● What to work on
Go through the material below and return each line with the string "binder" in it.

Segment Start: Given records

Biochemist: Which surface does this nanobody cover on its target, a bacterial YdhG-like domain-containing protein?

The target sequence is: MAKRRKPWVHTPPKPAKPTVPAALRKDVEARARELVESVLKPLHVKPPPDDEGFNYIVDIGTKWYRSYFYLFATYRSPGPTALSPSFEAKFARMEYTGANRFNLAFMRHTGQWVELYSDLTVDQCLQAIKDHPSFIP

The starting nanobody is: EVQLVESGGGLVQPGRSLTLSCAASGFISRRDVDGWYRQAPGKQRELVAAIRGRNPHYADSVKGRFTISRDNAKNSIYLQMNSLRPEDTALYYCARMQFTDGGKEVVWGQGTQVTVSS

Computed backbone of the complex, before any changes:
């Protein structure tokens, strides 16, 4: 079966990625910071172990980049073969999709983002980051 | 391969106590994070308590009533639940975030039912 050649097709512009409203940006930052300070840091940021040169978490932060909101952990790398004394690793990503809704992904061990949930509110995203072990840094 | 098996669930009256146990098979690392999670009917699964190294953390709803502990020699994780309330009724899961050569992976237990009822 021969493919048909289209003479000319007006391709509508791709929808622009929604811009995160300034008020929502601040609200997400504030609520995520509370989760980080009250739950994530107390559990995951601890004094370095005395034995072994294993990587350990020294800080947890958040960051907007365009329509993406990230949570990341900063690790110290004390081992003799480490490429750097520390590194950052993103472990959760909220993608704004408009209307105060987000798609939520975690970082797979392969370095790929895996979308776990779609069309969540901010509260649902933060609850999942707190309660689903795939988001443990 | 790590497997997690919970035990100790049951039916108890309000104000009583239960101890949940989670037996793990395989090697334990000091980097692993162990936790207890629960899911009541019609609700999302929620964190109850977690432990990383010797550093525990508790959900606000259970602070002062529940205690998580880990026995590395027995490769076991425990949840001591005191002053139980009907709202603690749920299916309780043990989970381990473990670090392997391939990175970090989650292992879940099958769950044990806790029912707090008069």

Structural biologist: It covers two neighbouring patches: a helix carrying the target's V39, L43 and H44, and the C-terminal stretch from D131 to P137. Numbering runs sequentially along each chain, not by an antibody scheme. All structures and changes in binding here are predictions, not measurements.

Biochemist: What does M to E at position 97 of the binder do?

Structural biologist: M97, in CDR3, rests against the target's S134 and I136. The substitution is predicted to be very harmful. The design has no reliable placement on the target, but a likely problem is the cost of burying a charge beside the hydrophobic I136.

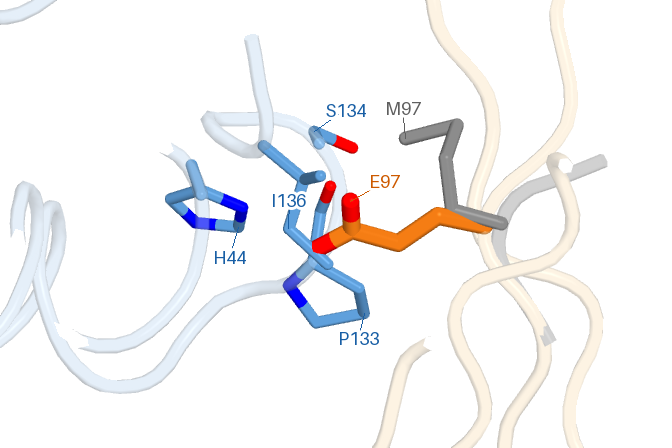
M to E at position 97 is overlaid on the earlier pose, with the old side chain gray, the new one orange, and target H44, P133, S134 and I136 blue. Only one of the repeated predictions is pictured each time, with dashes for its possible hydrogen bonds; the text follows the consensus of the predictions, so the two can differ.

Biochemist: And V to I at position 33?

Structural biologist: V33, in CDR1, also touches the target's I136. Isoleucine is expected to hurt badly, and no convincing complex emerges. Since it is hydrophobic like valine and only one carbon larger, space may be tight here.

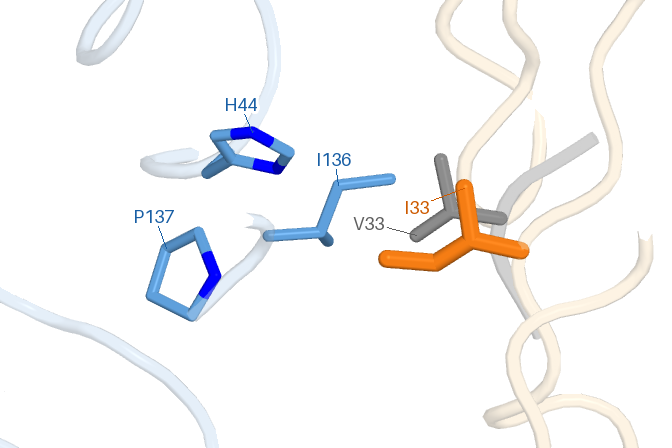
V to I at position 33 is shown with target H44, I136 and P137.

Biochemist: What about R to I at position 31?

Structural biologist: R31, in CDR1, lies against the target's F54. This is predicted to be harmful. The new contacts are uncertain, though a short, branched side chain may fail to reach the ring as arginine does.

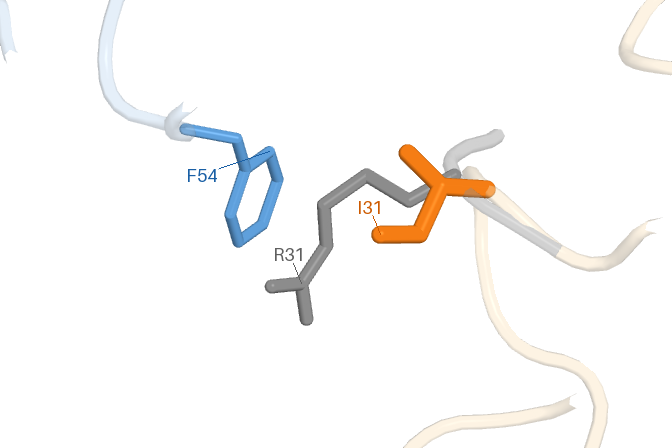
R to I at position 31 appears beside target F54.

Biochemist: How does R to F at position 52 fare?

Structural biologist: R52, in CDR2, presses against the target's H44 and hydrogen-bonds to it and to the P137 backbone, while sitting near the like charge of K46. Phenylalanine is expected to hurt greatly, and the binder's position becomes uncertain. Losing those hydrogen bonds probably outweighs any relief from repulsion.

Segment End: Given records

● Exercise response
Biochemist: What does M to E at position 97 of the binder do?
Structural biologist: R52, in CDR2, presses against the target's H44 and hydrogen-bonds to it and to the P137 backbone, while sitting near the like charge of K46. Phenylalanine is expected to hurt greatly, and the binder's position becomes uncertain. Losing those hydrogen bonds probably outweighs any relief from repulsion.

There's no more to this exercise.